Up to and including the line containing "16, 4: 049995981690162990990992949330996960993704", please reproduce the lines of the listing below, starting from the top.

++++++++++

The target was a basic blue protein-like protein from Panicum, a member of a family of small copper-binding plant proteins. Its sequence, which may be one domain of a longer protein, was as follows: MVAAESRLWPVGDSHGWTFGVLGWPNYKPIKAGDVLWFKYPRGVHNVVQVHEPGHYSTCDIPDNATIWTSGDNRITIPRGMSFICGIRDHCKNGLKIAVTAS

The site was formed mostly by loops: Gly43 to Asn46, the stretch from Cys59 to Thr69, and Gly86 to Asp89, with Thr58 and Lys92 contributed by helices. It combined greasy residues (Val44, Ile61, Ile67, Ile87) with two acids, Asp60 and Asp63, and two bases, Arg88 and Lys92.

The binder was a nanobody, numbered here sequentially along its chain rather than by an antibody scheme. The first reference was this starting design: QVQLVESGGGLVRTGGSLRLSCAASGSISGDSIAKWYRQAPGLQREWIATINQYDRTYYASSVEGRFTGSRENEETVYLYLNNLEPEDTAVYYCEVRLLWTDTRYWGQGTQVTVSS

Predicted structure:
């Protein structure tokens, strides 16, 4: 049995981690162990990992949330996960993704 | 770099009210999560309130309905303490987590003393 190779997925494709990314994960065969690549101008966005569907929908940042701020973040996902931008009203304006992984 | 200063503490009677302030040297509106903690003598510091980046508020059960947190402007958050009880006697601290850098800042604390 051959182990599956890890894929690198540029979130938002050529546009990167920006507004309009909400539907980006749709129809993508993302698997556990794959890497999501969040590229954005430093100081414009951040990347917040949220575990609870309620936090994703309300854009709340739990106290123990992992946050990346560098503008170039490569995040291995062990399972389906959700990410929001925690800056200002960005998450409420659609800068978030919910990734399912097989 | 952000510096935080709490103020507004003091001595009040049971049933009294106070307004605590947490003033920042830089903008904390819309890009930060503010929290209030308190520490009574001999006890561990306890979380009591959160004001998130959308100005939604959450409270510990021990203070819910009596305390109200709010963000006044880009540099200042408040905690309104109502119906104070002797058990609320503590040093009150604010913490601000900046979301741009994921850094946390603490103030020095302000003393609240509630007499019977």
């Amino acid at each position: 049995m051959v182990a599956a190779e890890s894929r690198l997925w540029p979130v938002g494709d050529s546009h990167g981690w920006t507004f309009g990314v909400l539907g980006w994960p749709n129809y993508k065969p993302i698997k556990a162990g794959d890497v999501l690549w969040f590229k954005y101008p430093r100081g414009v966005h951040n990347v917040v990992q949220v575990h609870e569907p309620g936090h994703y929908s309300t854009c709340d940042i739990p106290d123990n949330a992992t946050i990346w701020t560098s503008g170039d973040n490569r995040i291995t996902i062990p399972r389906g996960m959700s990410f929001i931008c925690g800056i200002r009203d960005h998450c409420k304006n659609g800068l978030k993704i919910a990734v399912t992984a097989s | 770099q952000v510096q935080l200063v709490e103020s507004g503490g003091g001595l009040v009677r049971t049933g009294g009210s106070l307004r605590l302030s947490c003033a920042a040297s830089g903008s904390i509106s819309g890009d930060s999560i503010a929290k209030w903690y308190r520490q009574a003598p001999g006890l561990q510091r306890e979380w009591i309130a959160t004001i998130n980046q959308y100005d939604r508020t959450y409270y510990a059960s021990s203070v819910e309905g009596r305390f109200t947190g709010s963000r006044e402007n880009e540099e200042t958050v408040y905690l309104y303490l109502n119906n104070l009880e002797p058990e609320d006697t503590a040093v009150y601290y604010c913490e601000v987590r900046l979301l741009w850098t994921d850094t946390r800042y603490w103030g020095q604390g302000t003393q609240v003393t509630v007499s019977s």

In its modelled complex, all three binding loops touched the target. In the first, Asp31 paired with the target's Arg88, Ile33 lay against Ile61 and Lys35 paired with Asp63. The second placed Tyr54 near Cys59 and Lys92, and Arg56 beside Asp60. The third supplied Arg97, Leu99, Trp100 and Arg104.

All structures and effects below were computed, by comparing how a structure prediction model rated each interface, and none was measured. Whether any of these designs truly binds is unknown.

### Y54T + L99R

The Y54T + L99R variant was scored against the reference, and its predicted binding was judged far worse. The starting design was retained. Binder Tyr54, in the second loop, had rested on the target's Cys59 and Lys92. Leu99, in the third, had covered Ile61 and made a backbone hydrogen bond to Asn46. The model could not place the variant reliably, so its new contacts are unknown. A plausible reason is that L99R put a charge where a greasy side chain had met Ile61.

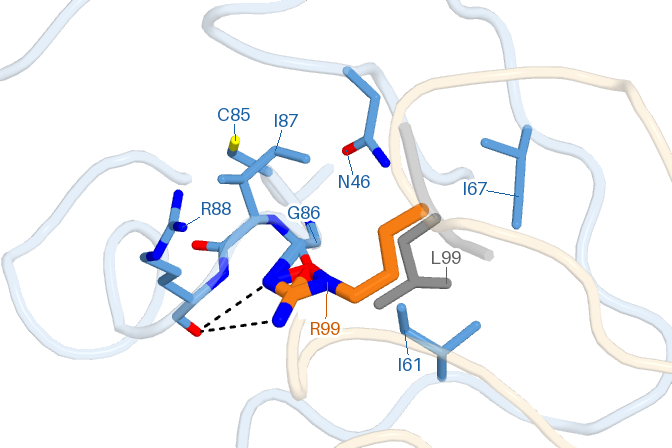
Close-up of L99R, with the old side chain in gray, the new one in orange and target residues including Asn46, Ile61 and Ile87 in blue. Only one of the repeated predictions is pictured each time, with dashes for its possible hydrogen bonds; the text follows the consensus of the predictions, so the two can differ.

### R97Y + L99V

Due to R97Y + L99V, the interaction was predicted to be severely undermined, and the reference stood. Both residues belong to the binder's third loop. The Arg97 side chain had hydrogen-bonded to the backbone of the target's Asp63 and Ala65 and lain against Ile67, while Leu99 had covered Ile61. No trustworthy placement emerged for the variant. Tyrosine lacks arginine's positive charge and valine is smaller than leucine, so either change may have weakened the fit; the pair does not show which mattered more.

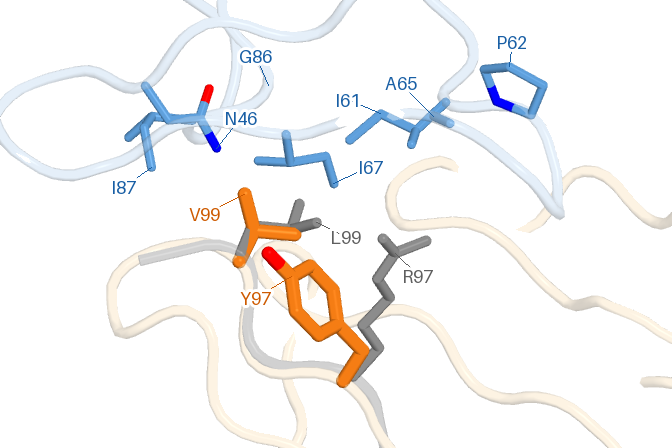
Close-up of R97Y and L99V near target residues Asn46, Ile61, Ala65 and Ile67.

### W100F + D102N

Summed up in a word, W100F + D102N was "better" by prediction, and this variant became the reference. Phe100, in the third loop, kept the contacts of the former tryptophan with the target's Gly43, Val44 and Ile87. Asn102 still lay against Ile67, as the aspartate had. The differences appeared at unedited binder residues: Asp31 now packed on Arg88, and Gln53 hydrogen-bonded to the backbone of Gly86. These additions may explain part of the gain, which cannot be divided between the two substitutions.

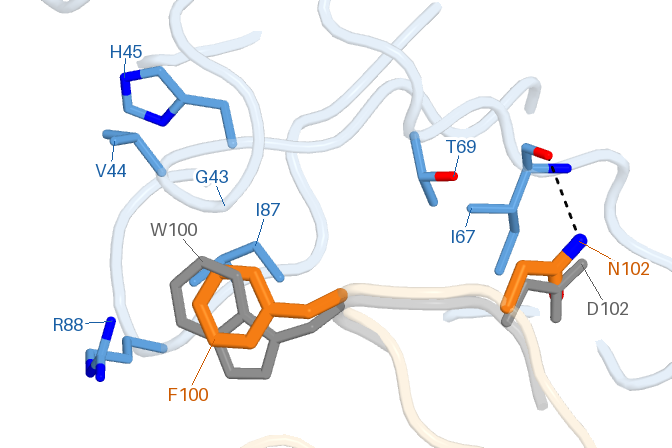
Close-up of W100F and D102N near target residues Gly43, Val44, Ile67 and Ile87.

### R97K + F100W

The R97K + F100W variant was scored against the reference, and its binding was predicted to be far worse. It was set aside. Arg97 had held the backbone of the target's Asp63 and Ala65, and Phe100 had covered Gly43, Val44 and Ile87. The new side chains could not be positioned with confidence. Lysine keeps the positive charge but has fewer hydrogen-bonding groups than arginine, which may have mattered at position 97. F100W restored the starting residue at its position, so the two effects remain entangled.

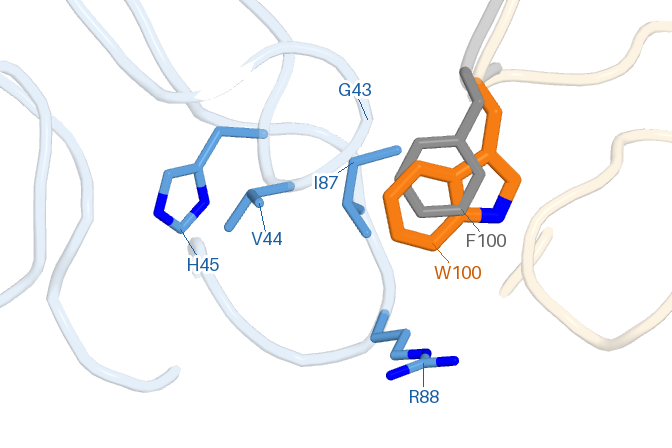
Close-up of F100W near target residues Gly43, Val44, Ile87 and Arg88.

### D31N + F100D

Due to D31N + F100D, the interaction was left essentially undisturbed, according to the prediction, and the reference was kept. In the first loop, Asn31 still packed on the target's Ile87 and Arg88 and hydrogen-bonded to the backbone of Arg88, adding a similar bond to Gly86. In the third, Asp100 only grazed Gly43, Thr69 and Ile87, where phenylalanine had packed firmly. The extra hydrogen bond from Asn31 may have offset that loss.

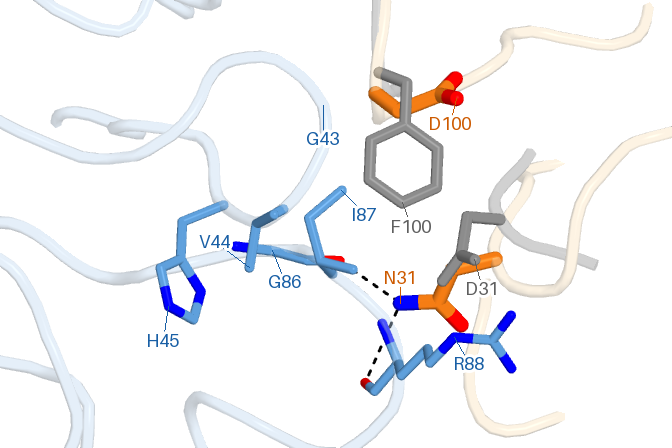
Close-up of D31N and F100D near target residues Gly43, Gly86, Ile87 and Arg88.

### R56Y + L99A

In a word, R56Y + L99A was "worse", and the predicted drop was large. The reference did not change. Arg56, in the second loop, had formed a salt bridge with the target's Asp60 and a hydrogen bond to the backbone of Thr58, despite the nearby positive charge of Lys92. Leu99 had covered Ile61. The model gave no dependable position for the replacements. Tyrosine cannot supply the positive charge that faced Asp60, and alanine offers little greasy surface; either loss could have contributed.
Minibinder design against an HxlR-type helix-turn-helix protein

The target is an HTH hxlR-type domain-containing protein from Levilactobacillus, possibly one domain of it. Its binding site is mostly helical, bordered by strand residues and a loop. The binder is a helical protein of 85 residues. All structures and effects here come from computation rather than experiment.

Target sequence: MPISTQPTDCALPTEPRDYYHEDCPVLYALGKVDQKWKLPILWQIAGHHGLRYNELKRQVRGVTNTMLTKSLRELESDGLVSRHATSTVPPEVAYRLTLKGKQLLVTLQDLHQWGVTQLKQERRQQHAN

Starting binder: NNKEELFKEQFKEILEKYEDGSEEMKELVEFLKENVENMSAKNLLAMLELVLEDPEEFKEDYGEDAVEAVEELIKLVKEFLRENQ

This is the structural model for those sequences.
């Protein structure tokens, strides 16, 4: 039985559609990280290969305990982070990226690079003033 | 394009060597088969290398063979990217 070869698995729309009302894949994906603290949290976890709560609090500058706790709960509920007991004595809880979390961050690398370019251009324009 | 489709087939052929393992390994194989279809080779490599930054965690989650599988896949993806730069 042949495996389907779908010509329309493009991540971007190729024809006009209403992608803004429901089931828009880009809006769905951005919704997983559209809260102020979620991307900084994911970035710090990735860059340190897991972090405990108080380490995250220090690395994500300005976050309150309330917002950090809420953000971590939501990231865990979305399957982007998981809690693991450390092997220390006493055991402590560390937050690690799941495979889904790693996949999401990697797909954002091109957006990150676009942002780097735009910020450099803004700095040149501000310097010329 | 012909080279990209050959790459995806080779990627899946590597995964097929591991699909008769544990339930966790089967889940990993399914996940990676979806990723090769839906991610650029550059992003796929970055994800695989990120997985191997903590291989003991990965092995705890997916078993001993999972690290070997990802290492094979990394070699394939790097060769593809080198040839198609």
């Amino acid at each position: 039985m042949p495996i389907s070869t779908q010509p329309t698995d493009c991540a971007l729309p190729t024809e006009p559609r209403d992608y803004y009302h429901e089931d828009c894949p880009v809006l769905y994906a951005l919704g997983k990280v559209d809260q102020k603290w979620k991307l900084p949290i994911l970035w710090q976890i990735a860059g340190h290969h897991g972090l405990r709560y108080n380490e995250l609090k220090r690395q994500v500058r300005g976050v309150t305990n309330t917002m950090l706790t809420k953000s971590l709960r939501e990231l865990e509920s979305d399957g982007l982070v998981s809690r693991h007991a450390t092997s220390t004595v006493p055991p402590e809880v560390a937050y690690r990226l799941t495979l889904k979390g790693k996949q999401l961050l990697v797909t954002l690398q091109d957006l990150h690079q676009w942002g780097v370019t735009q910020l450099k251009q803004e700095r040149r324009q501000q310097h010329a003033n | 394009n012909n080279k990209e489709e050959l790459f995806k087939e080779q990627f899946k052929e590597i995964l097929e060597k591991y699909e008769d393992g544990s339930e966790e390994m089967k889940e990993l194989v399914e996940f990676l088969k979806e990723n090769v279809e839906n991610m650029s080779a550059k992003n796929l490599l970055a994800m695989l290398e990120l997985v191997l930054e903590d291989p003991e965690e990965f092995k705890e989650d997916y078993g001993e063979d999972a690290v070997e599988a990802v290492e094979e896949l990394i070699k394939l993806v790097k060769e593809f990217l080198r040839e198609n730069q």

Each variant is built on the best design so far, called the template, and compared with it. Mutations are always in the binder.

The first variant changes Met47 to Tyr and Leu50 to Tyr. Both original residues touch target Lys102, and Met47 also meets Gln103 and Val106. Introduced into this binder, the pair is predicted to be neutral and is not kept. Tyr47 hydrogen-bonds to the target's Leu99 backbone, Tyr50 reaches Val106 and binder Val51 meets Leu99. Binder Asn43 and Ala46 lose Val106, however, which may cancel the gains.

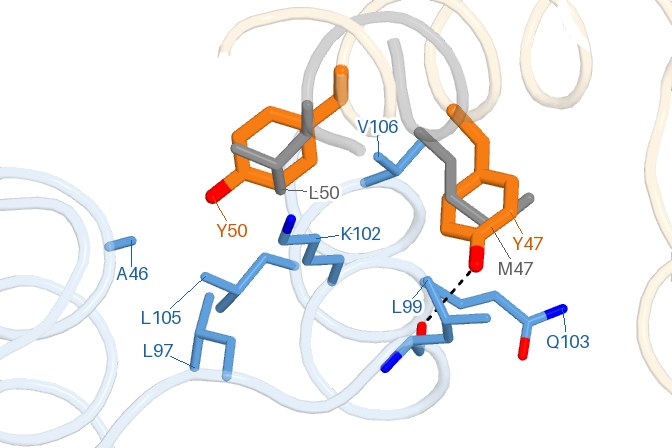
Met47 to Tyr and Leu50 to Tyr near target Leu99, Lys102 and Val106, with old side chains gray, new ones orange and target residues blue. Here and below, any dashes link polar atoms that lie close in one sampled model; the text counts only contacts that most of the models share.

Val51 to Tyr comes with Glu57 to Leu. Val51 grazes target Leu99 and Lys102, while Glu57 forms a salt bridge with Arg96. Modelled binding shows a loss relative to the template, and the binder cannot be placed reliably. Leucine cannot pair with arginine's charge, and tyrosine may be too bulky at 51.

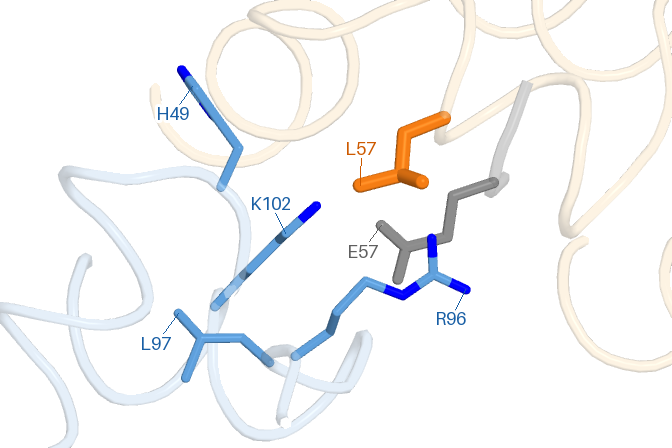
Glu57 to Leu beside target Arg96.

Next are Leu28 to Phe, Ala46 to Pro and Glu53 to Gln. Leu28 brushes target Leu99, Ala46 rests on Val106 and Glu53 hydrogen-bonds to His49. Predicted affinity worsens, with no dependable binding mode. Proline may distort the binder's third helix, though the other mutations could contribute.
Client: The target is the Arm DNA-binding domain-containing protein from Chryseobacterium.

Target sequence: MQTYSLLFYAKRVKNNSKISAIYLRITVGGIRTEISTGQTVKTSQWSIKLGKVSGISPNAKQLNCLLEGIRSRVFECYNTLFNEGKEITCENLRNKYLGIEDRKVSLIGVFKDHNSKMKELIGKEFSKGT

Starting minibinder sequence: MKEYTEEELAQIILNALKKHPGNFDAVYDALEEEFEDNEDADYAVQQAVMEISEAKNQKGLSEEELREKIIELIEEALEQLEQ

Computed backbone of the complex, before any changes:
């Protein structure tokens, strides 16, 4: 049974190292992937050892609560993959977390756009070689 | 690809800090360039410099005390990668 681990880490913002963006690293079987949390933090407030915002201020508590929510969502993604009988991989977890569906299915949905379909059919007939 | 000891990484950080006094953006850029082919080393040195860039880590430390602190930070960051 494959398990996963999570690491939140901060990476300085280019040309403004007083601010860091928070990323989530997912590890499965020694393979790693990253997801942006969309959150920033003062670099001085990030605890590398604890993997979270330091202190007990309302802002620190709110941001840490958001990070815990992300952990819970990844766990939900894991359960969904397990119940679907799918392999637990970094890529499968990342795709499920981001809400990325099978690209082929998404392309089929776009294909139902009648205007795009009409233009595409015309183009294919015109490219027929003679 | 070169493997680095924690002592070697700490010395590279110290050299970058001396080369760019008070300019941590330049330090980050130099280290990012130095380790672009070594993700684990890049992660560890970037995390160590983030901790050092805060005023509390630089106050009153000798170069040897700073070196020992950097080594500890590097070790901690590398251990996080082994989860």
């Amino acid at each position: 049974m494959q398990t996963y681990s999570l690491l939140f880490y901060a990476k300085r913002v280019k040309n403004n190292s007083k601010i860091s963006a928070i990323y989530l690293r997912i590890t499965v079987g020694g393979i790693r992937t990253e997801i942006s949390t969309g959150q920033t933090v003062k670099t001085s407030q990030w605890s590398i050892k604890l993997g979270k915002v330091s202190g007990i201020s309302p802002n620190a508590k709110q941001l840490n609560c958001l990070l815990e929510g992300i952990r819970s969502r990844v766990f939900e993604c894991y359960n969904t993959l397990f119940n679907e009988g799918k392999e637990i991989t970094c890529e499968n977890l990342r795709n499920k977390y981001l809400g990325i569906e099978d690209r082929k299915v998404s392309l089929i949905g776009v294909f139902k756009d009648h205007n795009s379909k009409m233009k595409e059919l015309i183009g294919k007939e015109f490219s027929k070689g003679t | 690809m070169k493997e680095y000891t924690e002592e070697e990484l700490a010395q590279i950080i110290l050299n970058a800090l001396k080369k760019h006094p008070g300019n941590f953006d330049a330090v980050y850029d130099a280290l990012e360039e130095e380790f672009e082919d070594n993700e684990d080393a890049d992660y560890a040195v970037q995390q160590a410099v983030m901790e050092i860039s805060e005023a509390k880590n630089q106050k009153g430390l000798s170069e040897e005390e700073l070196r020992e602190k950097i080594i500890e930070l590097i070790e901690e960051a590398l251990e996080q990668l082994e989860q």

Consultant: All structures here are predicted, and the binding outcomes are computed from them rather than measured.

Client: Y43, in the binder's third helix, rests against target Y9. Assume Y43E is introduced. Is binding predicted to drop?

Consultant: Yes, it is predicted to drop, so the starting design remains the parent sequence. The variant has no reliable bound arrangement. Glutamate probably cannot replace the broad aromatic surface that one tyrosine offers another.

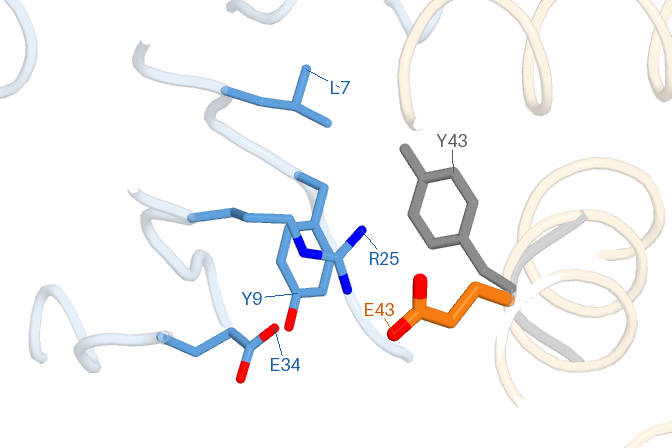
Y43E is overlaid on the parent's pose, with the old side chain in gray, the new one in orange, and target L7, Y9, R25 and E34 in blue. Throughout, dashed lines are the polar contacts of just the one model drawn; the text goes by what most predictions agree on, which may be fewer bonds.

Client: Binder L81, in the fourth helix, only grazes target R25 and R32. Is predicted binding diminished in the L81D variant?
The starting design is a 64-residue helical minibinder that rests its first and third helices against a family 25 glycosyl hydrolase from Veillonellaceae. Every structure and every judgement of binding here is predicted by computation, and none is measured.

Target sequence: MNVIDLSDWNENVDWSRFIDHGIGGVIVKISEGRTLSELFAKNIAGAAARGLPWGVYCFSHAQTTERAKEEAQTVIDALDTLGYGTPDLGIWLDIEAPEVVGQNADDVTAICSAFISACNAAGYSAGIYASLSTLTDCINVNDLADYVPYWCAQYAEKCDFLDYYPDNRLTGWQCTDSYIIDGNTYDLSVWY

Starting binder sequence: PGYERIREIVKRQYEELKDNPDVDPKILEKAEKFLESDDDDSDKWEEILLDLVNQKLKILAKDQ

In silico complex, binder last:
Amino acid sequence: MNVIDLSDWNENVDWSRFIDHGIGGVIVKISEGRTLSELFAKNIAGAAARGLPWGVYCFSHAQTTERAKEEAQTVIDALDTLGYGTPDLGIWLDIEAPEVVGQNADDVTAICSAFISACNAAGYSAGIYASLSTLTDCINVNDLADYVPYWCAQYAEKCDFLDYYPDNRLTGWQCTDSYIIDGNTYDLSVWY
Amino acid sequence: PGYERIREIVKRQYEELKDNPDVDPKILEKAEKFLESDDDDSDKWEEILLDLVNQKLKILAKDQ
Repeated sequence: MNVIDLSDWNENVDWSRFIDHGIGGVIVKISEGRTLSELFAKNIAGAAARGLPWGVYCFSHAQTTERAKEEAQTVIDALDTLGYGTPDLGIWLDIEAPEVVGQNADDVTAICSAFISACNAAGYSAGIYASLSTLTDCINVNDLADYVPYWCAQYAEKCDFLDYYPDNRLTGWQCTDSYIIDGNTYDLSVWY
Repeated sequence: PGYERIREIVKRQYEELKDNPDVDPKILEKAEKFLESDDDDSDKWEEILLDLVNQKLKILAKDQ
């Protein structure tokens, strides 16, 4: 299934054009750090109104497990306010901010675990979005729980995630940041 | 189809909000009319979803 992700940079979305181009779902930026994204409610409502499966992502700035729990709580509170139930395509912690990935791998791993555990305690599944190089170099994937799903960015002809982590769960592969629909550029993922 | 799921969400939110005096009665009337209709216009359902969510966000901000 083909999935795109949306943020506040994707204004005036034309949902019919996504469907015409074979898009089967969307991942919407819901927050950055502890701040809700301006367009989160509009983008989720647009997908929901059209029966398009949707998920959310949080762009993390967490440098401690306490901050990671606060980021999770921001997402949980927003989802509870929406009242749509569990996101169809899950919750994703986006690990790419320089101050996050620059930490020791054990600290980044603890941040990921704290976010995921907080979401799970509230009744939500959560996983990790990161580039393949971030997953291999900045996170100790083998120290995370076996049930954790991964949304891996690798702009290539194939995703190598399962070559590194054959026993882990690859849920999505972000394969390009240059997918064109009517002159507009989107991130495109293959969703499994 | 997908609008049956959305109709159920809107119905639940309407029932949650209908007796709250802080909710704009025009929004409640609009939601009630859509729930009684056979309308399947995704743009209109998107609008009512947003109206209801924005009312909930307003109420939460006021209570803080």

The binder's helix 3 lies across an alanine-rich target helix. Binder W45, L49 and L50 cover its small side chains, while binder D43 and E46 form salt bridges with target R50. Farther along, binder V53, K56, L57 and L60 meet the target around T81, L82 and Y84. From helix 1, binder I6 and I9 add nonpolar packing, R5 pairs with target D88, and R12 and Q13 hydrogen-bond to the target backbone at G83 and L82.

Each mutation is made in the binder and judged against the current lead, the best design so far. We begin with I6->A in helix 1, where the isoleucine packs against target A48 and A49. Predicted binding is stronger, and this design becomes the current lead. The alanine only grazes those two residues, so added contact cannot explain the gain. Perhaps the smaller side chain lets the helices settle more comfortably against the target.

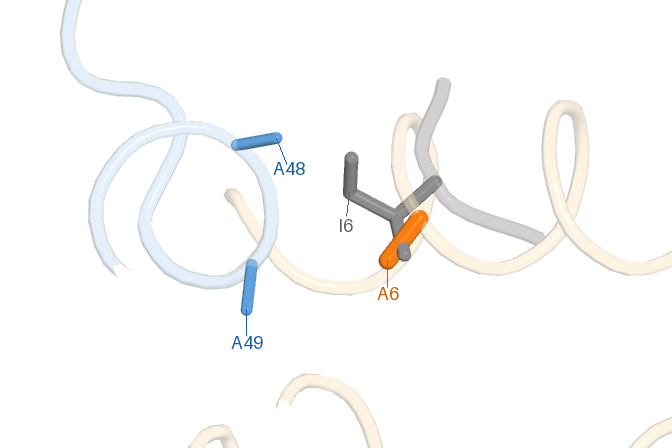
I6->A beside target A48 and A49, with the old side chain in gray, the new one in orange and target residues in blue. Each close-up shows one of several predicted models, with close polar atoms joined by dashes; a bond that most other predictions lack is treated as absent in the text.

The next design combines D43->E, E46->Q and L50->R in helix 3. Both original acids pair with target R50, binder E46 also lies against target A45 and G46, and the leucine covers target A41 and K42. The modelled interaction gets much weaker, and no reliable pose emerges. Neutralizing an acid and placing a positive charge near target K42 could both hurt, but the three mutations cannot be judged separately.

++++++++++

SOLUTION FOR THIS EXERCISE
The target was a basic blue protein-like protein from Panicum, a member of a family of small copper-binding plant proteins. Its sequence, which may be one domain of a longer protein, was as follows: MVAAESRLWPVGDSHGWTFGVLGWPNYKPIKAGDVLWFKYPRGVHNVVQVHEPGHYSTCDIPDNATIWTSGDNRITIPRGMSFICGIRDHCKNGLKIAVTAS

The site was formed mostly by loops: Gly43 to Asn46, the stretch from Cys59 to Thr69, and Gly86 to Asp89, with Thr58 and Lys92 contributed by helices. It combined greasy residues (Val44, Ile61, Ile67, Ile87) with two acids, Asp60 and Asp63, and two bases, Arg88 and Lys92.

The binder was a nanobody, numbered here sequentially along its chain rather than by an antibody scheme. The first reference was this starting design: QVQLVESGGGLVRTGGSLRLSCAASGSISGDSIAKWYRQAPGLQREWIATINQYDRTYYASSVEGRFTGSRENEETVYLYLNNLEPEDTAVYYCEVRLLWTDTRYWGQGTQVTVSS

Predicted structure:
């Protein structure tokens, strides 16, 4: 049995981690162990990992949330996960993704 | 770099009210999560309130309905303490987590003393 190779997925494709990314994960065969690549101008966005569907929908940042701020973040996902931008009203304006992984 | 200063503490009677302030040297509106903690003598510091980046508020059960947190402007958050009880006697601290850098800042604390 051959182990599956890890894929690198540029979130938002050529546009990167920006507004309009909400539907980006749709129809993508993302698997556990794959890497999501969040590229954005430093100081414009951040990347917040949220575990609870309620936090994703309300854009709340739990106290123990992992946050990346560098503008170039490569995040291995062990399972389906959700990410929001925690800056200002960005998450409420659609800068978030919910990734399912097989 | 952000510096935080709490103020507004003091001595009040049971049933009294106070307004605590947490003033920042830089903008904390819309890009930060503010929290209030308190520490009574001999006890561990306890979380009591959160004001998130959308100005939604959450409270510990021990203070819910009596305390109200709010963000006044880009540099200042408040905690309104109502119906104070002797058990609320503590040093009150604010913490601000900046979301741009994921850094946390603490103030020095302000003393609240509630007499019977």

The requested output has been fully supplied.